[Dataset items]
>>>

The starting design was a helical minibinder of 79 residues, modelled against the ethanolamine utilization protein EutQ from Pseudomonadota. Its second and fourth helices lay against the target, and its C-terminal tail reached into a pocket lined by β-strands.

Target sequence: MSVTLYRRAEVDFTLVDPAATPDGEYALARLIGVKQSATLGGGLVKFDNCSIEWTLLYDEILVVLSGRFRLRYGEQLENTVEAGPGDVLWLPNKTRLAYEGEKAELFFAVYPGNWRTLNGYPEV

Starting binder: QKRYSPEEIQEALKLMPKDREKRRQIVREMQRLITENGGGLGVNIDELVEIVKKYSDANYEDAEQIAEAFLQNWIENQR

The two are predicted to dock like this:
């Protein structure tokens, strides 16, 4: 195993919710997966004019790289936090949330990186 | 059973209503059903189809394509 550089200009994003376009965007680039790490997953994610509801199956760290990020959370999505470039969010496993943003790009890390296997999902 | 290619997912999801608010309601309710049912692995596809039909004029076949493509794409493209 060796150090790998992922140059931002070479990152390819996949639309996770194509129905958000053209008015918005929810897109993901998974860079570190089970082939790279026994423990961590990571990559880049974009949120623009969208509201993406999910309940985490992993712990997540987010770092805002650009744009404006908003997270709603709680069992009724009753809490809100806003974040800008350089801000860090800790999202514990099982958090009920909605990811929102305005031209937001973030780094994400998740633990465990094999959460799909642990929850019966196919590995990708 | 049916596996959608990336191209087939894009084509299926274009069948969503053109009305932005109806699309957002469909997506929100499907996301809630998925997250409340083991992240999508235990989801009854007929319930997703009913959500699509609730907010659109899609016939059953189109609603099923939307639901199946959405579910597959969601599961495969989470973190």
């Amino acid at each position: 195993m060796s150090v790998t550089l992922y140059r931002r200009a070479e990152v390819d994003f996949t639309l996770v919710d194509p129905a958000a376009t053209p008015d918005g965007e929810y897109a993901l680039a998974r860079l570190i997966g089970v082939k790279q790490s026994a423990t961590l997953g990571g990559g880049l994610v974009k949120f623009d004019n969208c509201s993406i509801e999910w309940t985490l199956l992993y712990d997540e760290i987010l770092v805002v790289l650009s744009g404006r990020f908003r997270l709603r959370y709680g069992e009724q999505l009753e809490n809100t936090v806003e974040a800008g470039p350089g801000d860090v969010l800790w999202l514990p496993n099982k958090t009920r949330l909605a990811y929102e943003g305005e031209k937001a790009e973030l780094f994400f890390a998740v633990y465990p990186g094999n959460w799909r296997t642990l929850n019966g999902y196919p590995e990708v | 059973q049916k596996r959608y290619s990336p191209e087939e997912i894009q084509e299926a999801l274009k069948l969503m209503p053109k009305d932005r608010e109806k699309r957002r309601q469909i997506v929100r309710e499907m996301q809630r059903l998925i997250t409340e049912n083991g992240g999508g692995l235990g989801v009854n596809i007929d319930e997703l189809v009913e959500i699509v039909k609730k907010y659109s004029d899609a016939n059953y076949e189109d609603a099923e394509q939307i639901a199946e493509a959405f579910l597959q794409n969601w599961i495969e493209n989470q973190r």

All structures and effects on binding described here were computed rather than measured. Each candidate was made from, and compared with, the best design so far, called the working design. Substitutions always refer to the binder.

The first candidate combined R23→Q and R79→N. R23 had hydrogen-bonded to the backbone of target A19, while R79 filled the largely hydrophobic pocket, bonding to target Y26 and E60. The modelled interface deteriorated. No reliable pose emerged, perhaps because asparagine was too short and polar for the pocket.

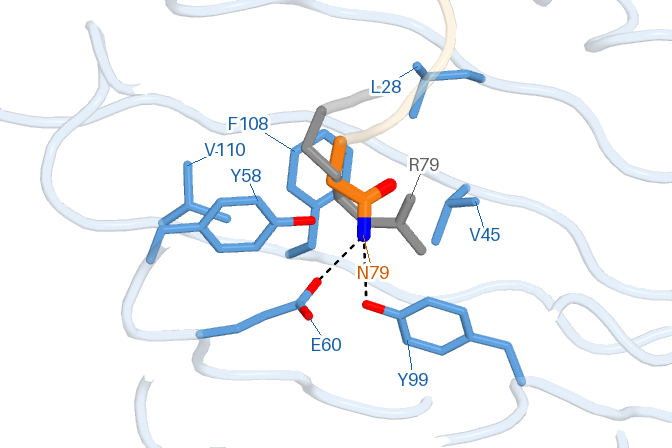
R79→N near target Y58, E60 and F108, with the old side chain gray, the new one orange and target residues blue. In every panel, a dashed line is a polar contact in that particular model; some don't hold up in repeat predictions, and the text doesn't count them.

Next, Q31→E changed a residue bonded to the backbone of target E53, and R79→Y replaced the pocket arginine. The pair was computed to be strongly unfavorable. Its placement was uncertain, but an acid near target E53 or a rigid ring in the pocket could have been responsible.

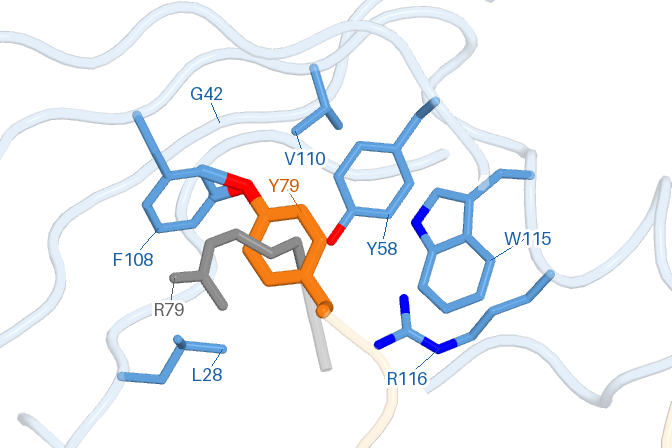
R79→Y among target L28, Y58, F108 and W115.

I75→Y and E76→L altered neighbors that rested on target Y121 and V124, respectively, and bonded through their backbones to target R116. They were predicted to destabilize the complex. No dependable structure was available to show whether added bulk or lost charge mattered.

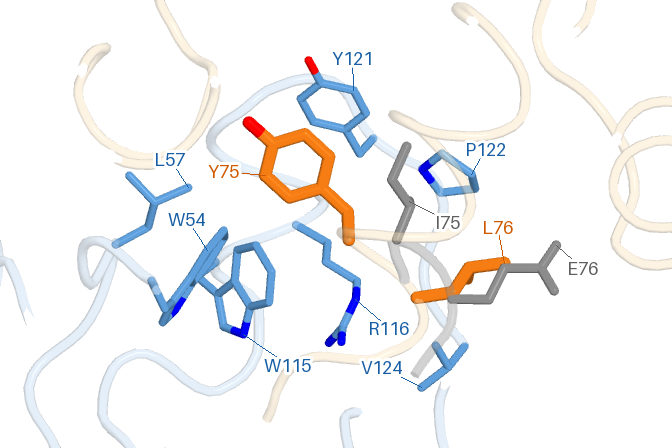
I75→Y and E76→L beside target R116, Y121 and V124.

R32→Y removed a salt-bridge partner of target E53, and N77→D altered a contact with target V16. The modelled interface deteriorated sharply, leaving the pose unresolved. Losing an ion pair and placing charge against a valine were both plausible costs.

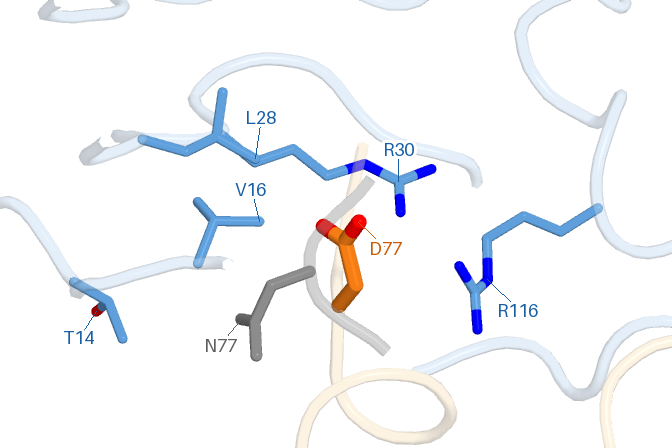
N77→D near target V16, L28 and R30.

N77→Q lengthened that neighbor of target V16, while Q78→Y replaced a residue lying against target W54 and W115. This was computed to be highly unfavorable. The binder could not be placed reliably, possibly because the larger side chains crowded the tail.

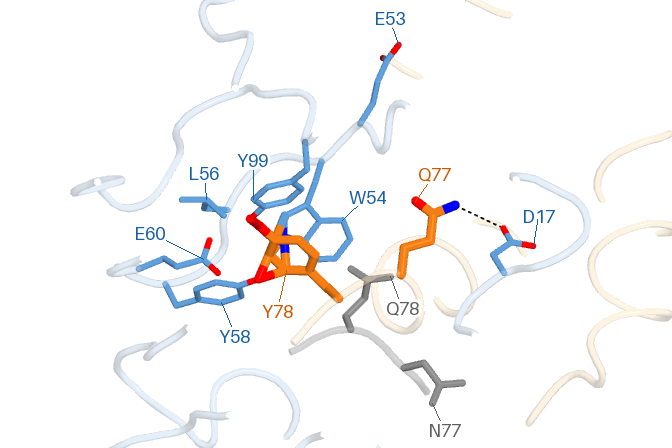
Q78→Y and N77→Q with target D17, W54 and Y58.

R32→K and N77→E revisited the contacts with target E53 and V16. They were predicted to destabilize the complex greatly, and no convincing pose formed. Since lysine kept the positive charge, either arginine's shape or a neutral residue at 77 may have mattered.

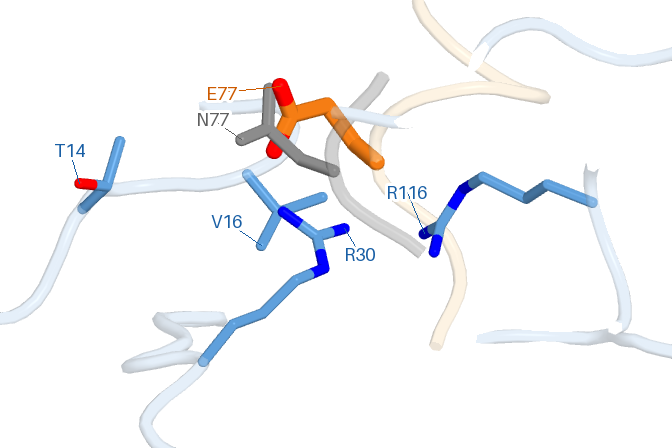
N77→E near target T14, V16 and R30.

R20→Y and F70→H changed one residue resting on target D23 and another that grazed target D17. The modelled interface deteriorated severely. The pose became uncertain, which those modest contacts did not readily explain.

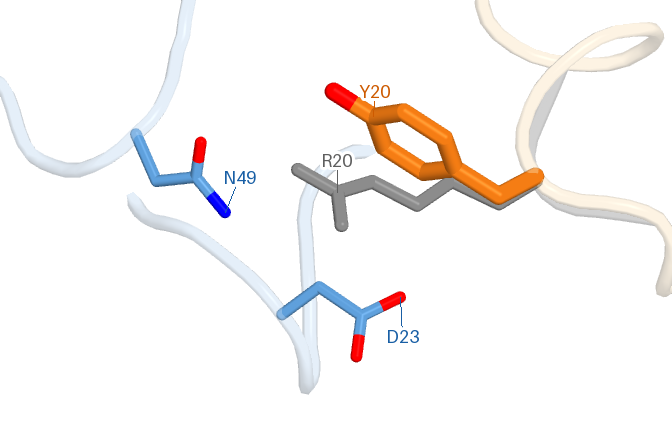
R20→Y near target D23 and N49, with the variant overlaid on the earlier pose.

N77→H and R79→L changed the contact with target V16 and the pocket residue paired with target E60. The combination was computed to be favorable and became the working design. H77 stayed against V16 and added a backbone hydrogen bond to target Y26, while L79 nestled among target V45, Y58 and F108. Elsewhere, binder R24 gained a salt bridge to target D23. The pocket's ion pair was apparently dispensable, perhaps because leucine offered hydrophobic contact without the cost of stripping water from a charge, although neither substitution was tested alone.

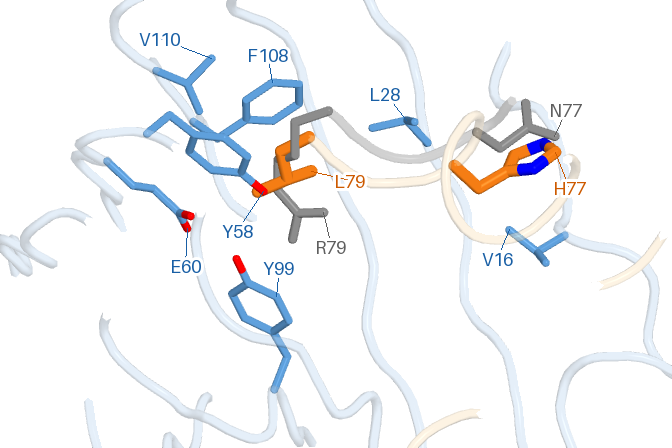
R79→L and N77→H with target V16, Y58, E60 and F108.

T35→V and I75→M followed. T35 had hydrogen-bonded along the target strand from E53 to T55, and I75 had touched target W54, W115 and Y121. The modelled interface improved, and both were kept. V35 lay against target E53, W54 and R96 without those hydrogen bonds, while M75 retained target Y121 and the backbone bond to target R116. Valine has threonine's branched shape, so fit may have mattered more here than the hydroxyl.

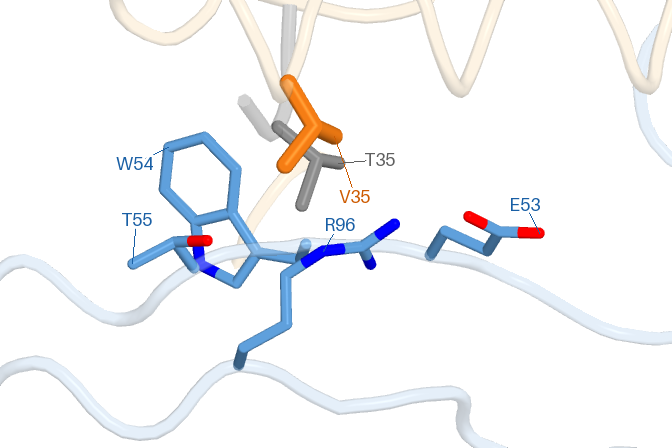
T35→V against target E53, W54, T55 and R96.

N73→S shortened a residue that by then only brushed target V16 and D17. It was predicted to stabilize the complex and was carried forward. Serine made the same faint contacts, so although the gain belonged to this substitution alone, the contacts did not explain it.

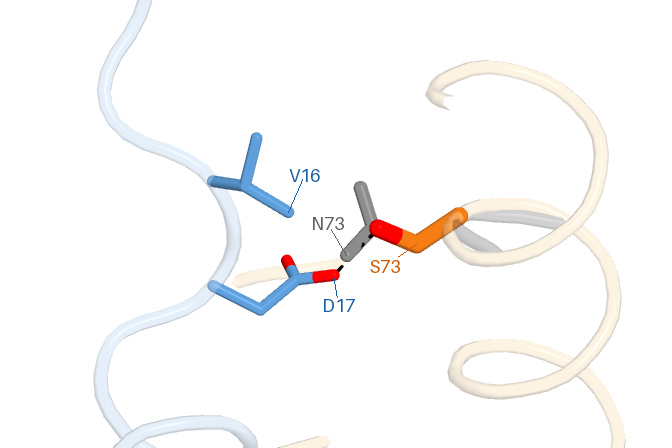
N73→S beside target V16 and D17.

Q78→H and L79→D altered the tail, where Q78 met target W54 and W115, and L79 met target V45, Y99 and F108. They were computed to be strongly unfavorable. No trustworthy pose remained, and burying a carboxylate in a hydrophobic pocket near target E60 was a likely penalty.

<<<

Exercise directions: Your job is to copy out every line from the records above that has the word "strongly".

Task result:
Next, Q31→E changed a residue bonded to the backbone of target E53, and R79→Y replaced the pocket arginine. The pair was computed to be strongly unfavorable. Its placement was uncertain, but an acid near target E53 or a rigid ring in the pocket could have been responsible.
Q78→H and L79→D altered the tail, where Q78 met target W54 and W115, and L79 met target V45, Y99 and F108. They were computed to be strongly unfavorable. No trustworthy pose remained, and burying a carboxylate in a hydrophobic pocket near target E60 was a likely penalty.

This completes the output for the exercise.